Now disciplinary procedures are used at the drop of a hat, redundancy hits every department, more nights are worked…and weekends. Maybe the Victorians were no so bad after all?

The modern manager knows how to pad the job out to protect their position. Reports are a fine example, with writers seemingly paid by the word. And they’re becoming increasingly glossy, with bar charts, tables, trajectories and pictures - the designers are having a field day. And then there are the four volumes of appendices offering statistical analysis.

Some illuminated scripts are hand-painted onto velum and take two weeks per ten-line page. Others are being produced in Sanskrit and then transcribed back into Pigeon English by sanskrit4u - a not for profit company.
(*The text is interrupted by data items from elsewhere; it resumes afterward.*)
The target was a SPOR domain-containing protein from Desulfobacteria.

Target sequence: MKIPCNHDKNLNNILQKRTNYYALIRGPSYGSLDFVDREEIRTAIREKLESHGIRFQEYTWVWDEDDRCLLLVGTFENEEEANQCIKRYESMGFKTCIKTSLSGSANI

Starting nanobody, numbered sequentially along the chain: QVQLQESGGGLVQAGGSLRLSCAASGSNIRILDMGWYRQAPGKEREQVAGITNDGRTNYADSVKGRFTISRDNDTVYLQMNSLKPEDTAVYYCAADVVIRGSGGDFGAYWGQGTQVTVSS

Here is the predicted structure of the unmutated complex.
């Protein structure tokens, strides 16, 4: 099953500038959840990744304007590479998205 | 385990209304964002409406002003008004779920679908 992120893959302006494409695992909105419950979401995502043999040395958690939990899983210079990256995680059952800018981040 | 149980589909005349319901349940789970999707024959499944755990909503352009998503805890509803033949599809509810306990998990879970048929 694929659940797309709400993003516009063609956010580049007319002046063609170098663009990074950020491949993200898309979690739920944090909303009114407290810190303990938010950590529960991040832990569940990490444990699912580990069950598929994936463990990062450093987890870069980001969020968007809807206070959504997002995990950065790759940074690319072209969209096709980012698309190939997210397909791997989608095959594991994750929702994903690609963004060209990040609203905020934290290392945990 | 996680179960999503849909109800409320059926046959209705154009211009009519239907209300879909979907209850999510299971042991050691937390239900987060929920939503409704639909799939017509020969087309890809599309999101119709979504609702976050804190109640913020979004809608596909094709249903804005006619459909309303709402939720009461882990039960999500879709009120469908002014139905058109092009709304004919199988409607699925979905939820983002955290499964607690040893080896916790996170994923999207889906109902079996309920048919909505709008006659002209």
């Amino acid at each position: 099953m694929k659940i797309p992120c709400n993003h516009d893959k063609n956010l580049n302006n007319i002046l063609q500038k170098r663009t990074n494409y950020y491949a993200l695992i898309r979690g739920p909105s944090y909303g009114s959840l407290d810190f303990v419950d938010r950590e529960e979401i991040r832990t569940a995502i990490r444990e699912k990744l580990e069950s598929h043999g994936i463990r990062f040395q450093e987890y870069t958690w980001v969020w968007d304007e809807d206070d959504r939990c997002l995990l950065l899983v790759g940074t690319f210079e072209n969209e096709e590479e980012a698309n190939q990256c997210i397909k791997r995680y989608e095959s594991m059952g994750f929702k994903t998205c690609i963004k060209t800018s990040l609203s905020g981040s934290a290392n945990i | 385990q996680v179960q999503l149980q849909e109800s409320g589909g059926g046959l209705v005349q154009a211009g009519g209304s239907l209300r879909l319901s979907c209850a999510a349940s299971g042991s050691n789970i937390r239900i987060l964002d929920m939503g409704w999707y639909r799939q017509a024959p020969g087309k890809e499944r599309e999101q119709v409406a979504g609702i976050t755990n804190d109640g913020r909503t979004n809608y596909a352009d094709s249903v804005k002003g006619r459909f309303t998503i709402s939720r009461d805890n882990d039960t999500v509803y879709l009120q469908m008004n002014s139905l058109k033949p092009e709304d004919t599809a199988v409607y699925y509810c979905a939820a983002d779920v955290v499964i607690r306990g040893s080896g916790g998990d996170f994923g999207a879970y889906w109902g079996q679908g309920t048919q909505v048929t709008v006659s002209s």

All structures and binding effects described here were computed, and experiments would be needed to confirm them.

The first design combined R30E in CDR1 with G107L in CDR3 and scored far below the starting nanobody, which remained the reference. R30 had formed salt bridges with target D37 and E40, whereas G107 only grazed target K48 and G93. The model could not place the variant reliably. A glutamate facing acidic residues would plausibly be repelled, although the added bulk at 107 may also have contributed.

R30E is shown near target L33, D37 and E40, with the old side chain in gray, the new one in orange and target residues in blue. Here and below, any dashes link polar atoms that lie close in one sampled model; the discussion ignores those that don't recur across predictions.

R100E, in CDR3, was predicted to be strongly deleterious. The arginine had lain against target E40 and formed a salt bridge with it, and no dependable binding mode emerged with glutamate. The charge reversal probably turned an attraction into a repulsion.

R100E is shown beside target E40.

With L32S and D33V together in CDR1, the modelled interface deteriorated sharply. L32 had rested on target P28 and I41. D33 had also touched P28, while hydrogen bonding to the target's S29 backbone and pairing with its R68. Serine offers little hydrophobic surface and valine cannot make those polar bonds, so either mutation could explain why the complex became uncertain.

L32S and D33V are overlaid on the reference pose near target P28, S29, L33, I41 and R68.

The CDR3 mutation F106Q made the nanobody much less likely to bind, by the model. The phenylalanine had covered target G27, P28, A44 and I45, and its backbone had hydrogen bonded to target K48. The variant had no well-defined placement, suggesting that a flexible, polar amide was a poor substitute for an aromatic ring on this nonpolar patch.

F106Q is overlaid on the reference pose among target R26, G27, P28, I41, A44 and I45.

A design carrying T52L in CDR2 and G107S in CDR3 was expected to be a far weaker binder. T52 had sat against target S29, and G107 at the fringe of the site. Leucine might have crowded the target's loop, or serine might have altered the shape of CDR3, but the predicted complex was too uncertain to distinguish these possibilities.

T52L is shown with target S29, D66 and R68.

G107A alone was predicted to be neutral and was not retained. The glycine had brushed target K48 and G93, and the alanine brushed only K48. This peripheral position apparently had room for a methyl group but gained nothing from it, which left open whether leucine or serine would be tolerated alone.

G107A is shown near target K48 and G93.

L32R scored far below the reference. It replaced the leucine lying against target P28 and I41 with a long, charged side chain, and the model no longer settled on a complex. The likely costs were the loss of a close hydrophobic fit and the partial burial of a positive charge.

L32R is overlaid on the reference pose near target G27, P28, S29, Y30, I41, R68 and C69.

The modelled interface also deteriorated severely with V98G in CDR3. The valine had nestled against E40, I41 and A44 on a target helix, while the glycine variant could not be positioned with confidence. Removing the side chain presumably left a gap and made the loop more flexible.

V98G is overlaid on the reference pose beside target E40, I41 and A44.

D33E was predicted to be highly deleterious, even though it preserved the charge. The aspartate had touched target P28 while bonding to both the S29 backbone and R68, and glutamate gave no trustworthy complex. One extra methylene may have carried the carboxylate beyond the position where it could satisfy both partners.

In 1958, a committee of safety professionals met to determine the optimum calorific value of a railway report pie chart.
Photo: NASA

Then we get to stations. Go back 20 years and we had warm waiting rooms, toilets, clocks and information you could rely on. There were ticket offices, left luggage offices, big platform numbers, wooden seats. There’d be phone boxes and taxis, a newsagent’s kiosk, cycle racks and staff on hand to deal with problems.

But not any longer. Now we have useless shelters with four poles and an elevated roof, perches instead of seats, vandals, rip-off car parks and you can spend a penny for 30p. There are over-priced shopping malls and empty vending machines, the Metro free paper and, if there are any seats, they’ll be cold metal. Whatever happened to litter bins?
Now we have useless shelters with four poles and an elevated roof...

One manager wrote to his staff on the subject of ‘winter preparations’, including advice on ‘how to keep warm’. All banks have five or six tills but only two or three are open at any one time. This ensures that a queue will form in the warm bank, so join it. No one will bother you and you will have a good 20 minutes to thaw out. Leave the bank when you get near the front of the queue. Most towns have several banks so you can do the rounds.

Just how many group hugs can you have in a shift? I hear a rumour that a new rule is to be introduced -

  • after receiving the safety briefing, all staff must engage in a group hug behind a chipping bin or the nearest signalling cabinet

  • the COSS must give mark out of 5 for each individual’s enthusiasm to take part.

So, after all this, what should be cut when the coalition comes a-calling? Get rid of expensive consultants, listen to the staff and take note. Let railwaymen run the industry instead of…

Oh s**t, I forgot to put the bins out.